1. State Machine is the Core Abstraction
Each notification has a finite state machine: pending → push_sent → (delivered | push_timeout → sms_sent → ...). This makes the system debuggable, auditable, and correct. At any point, you know exactly where a notification is in its lifecycle. State transitions are atomic via Redis Lua scripts.
2. The Race Condition is THE Hard Problem
Timer fires at T=30s. Delivery receipt arrives at T=30.1s. If both proceed, user gets duplicate notifications on different channels. Solution: Redis Lua compare-and-swap — both timer and receipt use the same CAS operation. Only one wins. Loser sees "already_transitioned" and becomes a no-op. This is the key insight interviewers are looking for.
3. Delayed Queue for Timeouts (Not OS Timers)
Don't use in-memory timers or setTimeout — they die with the process. Use Redis Sorted Set with score = expiry_timestamp. A timer worker polls ZRANGEBYSCORE every second. Advantages: survives crashes, multiple workers can compete, easy to cancel (ZREM), scales horizontally.
4. Cost Awareness: Fallback = Money
Each escalation step costs more: push ($0) → SMS ($0.01) → email ($0.001). At 15% push failure and 100M notifications/day, fallback costs $150K+/day in SMS. This means: (a) optimize push reliability aggressively, (b) set circuit breakers on fallback rate, (c) consider batching non-urgent fallbacks.
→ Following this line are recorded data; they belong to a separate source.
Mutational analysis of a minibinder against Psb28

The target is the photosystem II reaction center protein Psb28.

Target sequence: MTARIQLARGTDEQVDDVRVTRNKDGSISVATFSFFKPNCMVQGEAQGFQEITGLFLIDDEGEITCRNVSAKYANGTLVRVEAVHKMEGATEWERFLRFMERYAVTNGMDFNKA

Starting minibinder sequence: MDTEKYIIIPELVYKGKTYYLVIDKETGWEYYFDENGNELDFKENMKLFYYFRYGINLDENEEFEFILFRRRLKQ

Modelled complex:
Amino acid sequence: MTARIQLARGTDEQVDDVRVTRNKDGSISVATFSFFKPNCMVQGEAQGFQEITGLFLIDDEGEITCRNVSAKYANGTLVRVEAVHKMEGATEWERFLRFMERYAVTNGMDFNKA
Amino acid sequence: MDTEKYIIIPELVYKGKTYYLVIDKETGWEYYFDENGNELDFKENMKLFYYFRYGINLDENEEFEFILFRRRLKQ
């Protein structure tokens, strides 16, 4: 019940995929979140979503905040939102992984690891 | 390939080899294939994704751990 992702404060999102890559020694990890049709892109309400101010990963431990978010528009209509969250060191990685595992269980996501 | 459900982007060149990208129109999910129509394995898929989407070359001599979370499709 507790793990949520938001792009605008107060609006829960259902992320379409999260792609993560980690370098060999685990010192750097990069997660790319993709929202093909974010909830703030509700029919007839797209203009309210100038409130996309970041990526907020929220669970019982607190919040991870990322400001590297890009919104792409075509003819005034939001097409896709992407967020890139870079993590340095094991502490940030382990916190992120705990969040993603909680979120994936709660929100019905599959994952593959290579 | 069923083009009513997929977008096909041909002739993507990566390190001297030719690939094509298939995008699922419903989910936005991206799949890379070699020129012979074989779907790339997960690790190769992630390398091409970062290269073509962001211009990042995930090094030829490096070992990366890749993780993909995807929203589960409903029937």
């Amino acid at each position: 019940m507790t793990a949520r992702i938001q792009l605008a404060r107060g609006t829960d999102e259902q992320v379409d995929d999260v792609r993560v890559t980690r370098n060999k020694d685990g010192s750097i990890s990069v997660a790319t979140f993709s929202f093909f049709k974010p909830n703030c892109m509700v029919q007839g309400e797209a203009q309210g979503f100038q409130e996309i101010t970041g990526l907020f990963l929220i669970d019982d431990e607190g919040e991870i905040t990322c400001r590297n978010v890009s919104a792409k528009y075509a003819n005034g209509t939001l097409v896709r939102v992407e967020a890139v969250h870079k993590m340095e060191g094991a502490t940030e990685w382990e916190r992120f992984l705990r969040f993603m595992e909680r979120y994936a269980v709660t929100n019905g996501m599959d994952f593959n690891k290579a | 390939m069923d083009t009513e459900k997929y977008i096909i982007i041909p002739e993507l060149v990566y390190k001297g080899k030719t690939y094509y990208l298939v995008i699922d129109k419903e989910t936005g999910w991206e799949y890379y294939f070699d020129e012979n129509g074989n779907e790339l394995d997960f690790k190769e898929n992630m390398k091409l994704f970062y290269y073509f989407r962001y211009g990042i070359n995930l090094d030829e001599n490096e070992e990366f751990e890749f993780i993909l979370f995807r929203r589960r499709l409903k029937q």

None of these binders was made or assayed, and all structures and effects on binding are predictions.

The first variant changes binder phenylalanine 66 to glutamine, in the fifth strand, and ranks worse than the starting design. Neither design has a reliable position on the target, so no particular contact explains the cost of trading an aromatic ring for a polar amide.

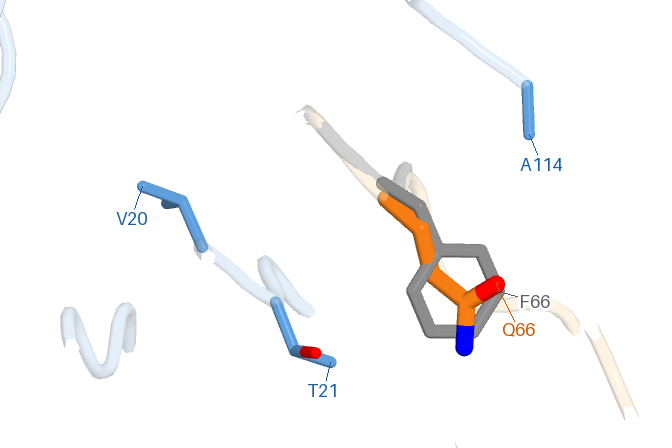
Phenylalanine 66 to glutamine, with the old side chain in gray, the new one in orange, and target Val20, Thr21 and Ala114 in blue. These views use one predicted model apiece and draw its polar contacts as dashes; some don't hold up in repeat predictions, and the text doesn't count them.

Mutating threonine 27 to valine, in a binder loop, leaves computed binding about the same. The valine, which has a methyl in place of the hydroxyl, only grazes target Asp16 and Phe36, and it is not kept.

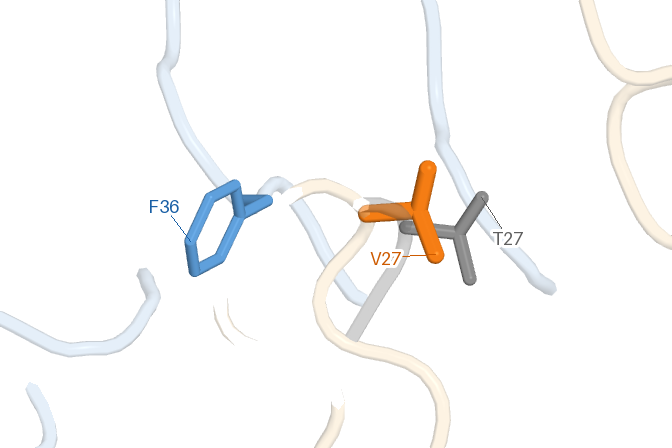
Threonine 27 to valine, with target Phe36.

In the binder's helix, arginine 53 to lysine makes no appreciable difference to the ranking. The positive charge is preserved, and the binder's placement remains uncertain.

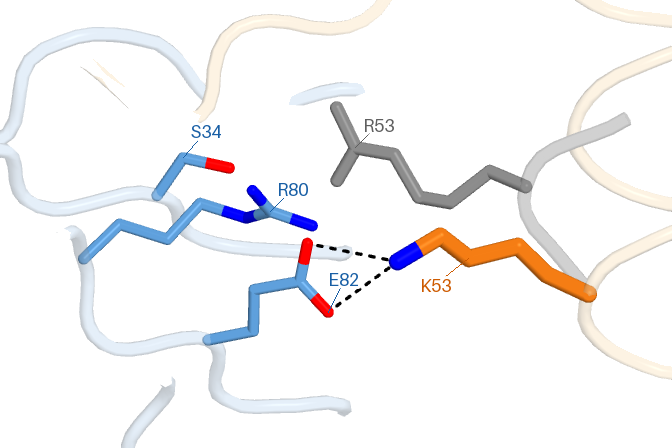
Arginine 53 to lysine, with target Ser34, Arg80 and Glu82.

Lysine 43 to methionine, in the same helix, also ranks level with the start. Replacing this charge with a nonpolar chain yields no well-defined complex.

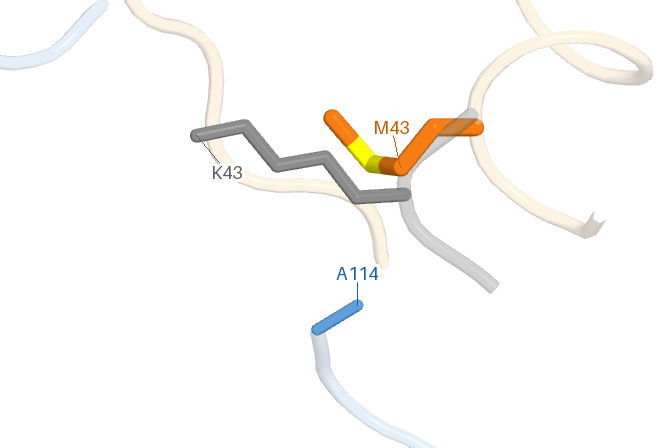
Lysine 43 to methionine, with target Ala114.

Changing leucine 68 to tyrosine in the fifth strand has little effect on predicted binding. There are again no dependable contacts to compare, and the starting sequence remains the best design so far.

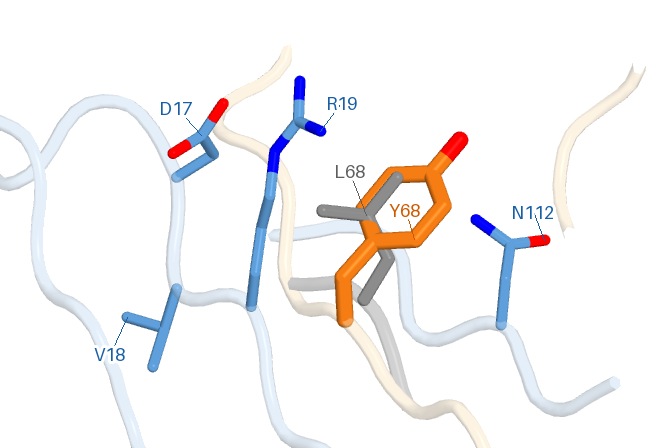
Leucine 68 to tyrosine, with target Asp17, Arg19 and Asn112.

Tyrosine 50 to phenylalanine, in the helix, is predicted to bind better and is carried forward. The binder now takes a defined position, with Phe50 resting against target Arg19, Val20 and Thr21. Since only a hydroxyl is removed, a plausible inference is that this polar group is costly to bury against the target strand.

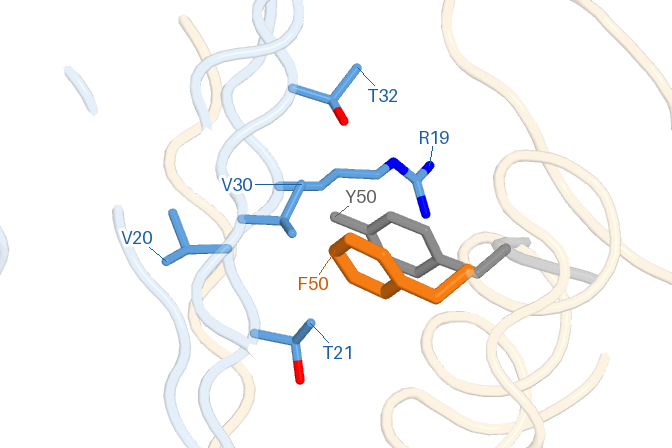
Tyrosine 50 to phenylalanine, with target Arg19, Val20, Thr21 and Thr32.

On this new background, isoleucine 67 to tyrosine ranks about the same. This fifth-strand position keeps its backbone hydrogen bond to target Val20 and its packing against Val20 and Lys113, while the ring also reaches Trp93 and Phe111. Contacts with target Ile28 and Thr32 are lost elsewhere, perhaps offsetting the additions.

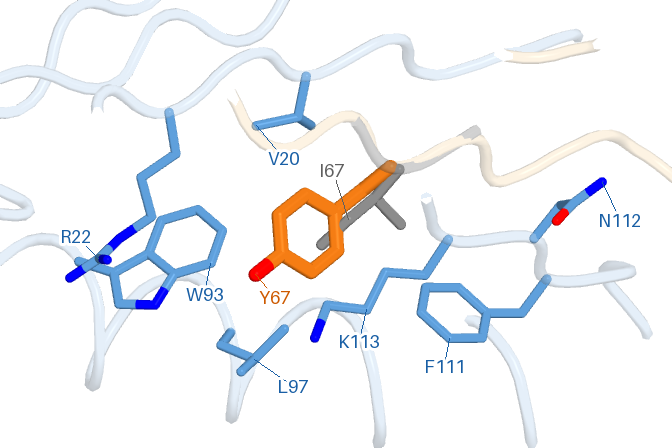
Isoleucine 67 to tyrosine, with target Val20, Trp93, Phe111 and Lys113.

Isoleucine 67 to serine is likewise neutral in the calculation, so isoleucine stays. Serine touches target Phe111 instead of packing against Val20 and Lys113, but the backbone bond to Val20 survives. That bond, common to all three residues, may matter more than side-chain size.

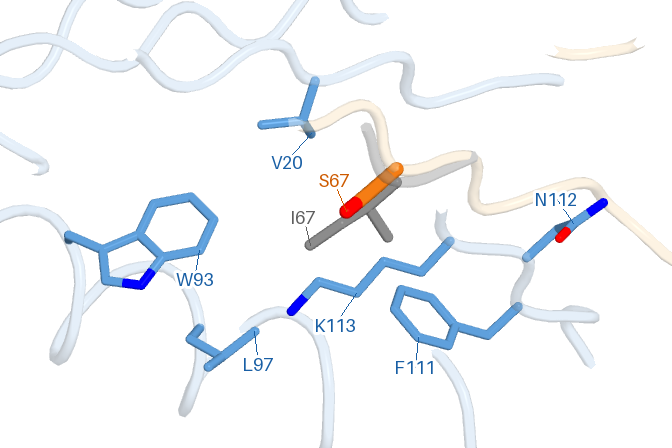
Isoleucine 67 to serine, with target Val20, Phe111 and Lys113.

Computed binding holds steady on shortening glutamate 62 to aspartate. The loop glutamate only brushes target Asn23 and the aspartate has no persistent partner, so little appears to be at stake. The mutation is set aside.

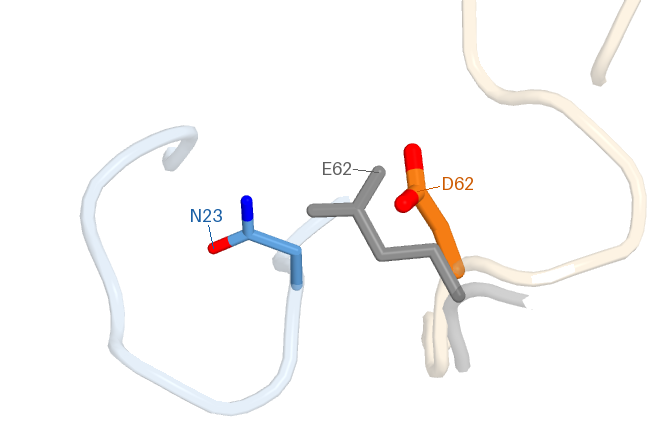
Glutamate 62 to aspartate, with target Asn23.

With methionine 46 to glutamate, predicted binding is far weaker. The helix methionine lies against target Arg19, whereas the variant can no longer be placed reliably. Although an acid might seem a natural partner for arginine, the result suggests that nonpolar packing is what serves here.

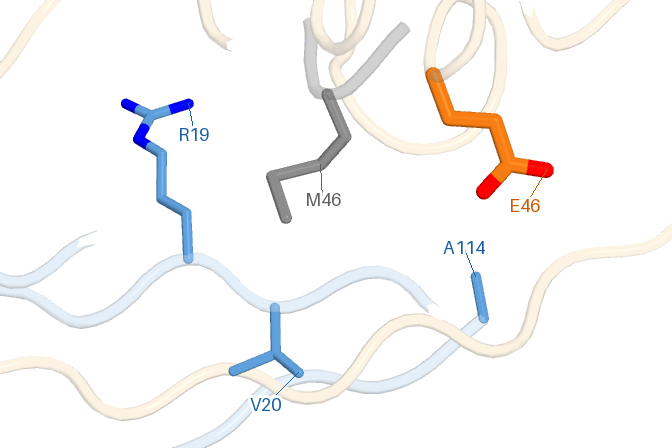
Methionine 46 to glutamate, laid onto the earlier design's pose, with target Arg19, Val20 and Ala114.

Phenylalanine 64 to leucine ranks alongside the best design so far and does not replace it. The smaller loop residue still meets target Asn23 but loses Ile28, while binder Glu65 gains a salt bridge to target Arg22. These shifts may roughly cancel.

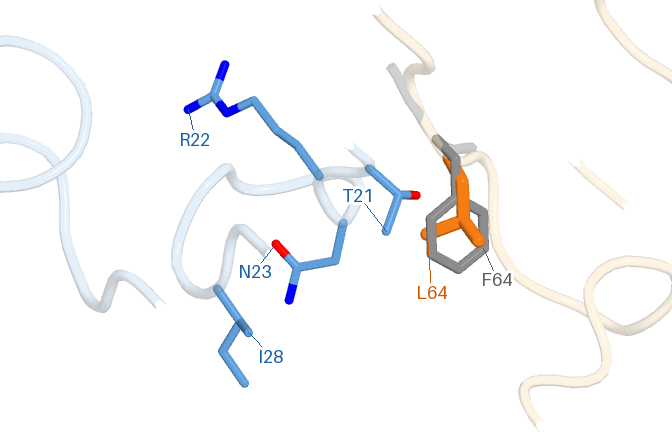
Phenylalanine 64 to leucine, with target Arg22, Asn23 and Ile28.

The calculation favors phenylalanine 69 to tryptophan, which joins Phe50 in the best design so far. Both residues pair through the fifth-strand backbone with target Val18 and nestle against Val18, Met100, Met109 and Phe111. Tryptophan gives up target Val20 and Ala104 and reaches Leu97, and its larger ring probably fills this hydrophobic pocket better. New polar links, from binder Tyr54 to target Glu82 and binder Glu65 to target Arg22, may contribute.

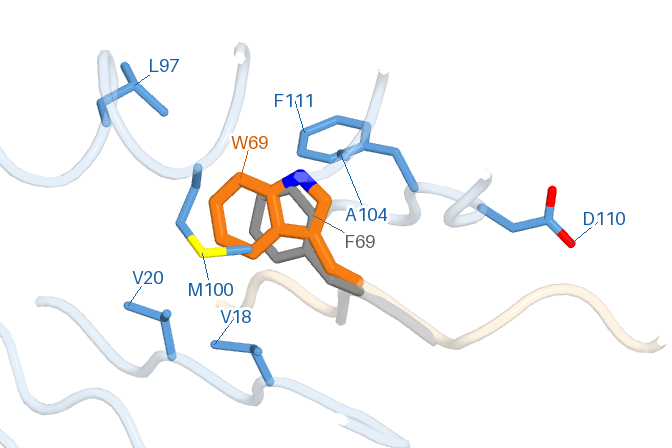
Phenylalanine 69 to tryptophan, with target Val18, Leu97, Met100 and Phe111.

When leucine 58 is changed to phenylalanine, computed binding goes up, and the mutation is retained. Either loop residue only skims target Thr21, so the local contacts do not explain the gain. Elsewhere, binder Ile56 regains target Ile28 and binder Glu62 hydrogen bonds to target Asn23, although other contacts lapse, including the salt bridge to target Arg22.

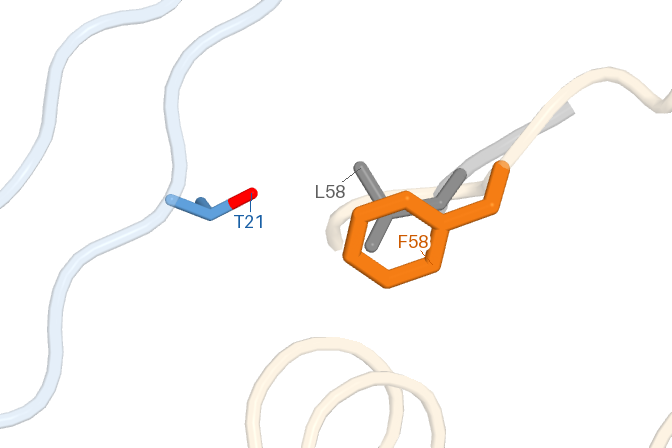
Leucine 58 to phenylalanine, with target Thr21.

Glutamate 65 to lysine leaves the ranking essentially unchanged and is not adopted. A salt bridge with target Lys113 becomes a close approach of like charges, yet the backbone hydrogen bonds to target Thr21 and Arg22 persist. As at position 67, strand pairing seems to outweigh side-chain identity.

5. Not All Notifications Need Fallback
Only critical notifications (OTP, security alerts, payment confirmations) warrant the cost and complexity of cascading fallback. Marketing notifications should NOT escalate to SMS — that's a terrible user experience and expensive. Make fallback_chain configurable per notification type. Most notifications use single-channel delivery.